California’s independent oil producers don’t stand alone, and they never have. This week, the California Independent Petroleum Association joined forces with the National Stripper Well Association (NSWA), the Domestic Energy Producers Alliance (DEPA), and the Independent Petroleum Association of America (IPAA) in a coordinated national effort to defend small, independent producers from crushing federal overreach. It’s a coalition built the old-fashioned way with shared values, shared facts, and shared consequences.
At the center of this effort are joint letters supported by state associations like CIPA and sent by NSWA, DEPA, and IPAA to the White House and to Interior Secretary Doug Burgum, urging immediate suspension of the Bureau of Land Management’s 2024 federal bonding rules. Those rules would eliminate nationwide bonding and jack state bond requirements from $25,000 to $500,000, which is a twentyfold increase that would hit small operators like a blunt instrument. Nearly 21,000 independent producers nationwide would be affected, with thousands likely forced to shut down, taking jobs, tax revenue, and domestic energy supply with them.

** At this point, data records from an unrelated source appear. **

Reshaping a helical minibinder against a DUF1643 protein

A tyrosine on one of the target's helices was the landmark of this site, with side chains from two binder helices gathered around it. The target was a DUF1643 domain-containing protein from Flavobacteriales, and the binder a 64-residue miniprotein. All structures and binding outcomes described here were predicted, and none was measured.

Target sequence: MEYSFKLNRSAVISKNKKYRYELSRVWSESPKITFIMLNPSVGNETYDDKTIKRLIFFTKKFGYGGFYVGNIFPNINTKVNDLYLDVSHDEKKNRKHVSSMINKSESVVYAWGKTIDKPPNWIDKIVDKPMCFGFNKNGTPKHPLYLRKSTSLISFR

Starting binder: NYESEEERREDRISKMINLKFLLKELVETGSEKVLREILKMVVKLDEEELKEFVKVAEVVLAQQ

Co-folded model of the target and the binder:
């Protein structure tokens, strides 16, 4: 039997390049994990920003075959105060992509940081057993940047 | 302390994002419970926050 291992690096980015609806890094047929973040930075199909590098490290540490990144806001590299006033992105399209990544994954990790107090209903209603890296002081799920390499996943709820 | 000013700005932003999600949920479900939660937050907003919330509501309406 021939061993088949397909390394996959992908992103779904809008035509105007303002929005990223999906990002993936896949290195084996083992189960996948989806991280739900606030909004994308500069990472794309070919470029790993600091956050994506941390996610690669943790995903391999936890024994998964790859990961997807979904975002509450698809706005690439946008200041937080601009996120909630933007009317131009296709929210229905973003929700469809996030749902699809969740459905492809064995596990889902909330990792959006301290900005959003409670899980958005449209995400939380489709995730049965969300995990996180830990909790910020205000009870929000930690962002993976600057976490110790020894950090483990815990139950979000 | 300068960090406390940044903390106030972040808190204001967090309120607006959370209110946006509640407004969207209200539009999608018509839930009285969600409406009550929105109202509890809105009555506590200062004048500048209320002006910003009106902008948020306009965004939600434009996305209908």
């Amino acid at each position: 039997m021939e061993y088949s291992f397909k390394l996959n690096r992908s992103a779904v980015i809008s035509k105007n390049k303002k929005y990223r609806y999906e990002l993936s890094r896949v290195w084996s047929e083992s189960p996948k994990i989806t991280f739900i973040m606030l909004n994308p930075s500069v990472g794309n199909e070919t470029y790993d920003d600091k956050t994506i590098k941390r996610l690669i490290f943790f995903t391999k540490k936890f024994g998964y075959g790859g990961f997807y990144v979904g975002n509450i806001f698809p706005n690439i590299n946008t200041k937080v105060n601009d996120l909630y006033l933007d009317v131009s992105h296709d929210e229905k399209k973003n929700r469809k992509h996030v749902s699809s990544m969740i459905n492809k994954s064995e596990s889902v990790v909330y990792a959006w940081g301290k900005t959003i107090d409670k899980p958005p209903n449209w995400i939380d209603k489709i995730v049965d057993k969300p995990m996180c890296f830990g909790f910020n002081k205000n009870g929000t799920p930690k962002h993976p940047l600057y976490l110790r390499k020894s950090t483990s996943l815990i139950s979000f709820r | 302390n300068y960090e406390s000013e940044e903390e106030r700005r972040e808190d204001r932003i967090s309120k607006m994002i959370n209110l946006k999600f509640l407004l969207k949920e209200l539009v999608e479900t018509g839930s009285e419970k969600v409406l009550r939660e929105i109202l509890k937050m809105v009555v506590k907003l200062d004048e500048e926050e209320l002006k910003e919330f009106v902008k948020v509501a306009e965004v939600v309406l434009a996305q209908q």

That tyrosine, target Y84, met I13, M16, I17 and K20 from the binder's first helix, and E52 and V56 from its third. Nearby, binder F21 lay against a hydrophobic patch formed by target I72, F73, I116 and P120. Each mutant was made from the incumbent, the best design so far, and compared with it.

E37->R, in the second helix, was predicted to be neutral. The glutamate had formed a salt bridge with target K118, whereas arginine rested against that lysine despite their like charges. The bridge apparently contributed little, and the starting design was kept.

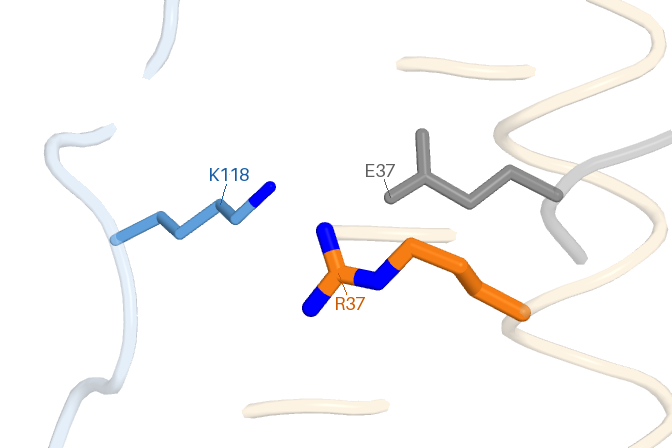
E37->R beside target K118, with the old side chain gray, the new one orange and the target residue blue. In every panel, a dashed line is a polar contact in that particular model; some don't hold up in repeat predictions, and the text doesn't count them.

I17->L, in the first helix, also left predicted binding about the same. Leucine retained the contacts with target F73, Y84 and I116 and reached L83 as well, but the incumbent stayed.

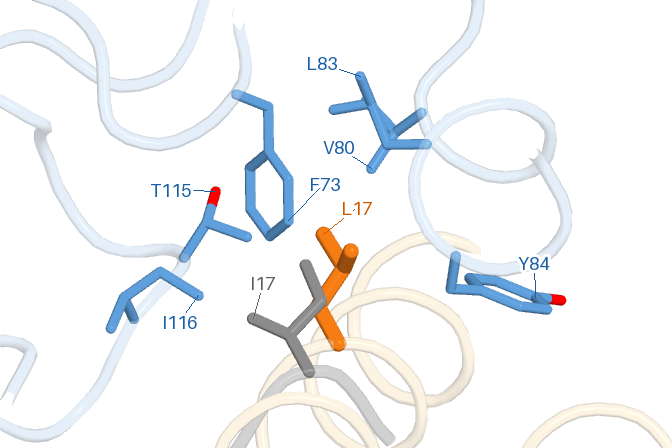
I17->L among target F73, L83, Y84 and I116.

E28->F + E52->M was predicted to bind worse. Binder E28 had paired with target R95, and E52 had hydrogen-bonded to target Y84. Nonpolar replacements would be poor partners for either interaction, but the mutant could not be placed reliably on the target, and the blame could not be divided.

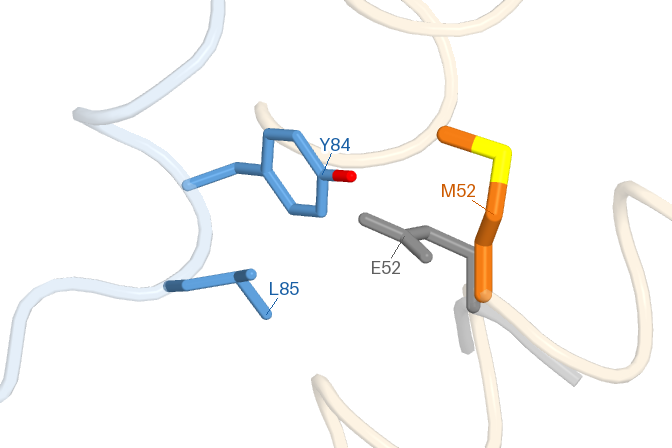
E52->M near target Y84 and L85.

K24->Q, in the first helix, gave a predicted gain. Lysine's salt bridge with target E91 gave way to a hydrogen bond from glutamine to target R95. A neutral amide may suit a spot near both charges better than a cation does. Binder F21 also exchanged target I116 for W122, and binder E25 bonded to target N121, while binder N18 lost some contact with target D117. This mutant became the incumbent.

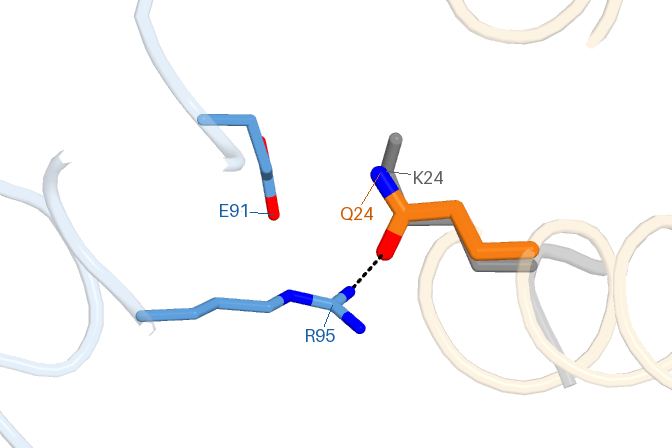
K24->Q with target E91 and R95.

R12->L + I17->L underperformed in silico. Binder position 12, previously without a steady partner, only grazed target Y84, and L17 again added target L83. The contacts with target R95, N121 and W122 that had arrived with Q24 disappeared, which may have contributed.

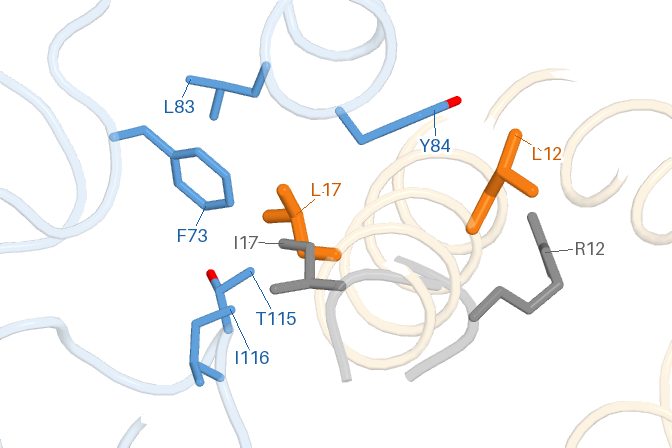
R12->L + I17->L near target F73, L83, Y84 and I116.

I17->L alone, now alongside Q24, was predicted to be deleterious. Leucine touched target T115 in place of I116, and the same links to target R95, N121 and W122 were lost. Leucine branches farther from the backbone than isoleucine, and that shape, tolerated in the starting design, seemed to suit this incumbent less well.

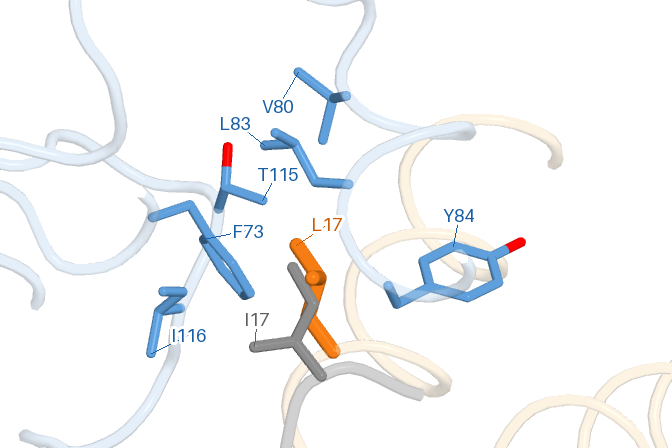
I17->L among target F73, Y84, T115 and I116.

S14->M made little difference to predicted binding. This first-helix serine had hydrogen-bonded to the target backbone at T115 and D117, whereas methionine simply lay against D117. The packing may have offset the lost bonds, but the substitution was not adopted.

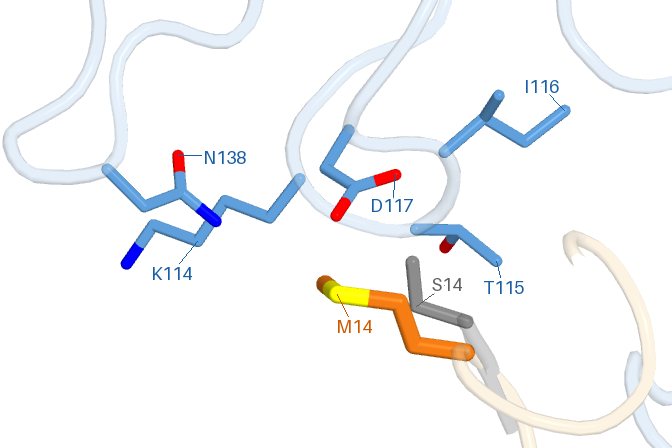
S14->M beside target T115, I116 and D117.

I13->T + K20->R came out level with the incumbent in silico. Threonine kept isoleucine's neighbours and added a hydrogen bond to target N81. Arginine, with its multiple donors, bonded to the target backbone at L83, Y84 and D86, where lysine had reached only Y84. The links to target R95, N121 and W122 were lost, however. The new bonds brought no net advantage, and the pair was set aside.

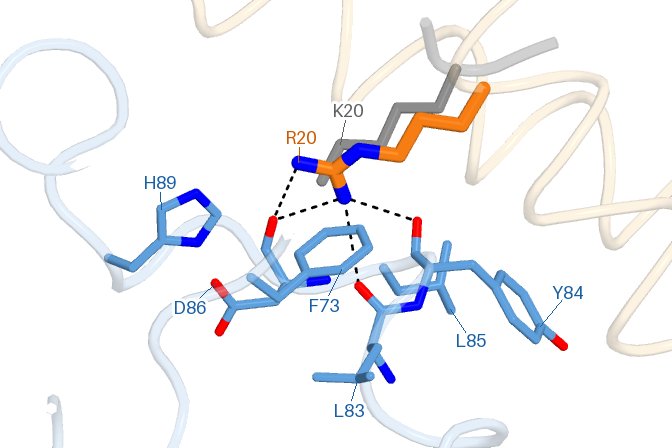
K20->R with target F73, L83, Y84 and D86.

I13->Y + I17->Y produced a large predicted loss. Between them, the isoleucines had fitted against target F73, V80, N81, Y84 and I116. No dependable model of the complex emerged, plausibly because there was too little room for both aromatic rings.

Importantly, IPAA’s leadership ensured this issue was framed not as a niche concern, but as a national energy-security threat. As the national trade association representing America’s independent producers, IPAA’s participation reinforced what CIPA members know all too well: when small producers are regulated out of existence, oil production doesn’t disappear; it’s replaced by imports with higher emissions and higher prices.
The advocacy worked. In response to sustained pressure from DEPA, NSWA, IPAA, and dozens of supporting state associations, including CIPA, the Department of the Interior and BLM issued a final rule extending implementation of the bonding requirements by an additional year. That pause provides critical breathing room while the federal government completes its Notice of Proposed Rulemaking review and prevents immediate, irreversible harm to domestic production and rural economies.
For California, this national fight hits close to home. CIPA is a long-standing member of IPAA, and California’s producers are part of the same independent backbone that supplies energy across the country. As production in California continues to decline (not for geological reasons, but because of policy choices), the consequences become impossible to ignore. Less in-state production means more foreign oil arriving by tanker, higher emissions, higher costs, and less control. That’s not environmental progress; it’s policy malpractice.
CIPA CEO Rock Zierman, who serves on the board of directors of both DEPA and IPAA, plays a key role in ensuring California’s perspective is fully integrated into these national conversations, working in close coordination with IPAA, NSWA, and allied state associations. That alignment matters, because federal policy doesn’t stop at state lines, and neither does energy reality.
The takeaway is simple and timeless: protect independent producers and you protect production. Protect production and you protect jobs, communities, and energy security. California does not need less oil produced under the strictest environmental standards in the world; it needs more of it produced responsibly at home, not outsourced abroad.
CIPA will continue working shoulder-to-shoulder with IPAA, NSWA, DEPA, and national allies to push back against misguided federal policies and to advance common-sense solutions that keep California and the nation powered, employed, and grounded in reality. The lights don’t stay on by accident, and neither does American energy leadership.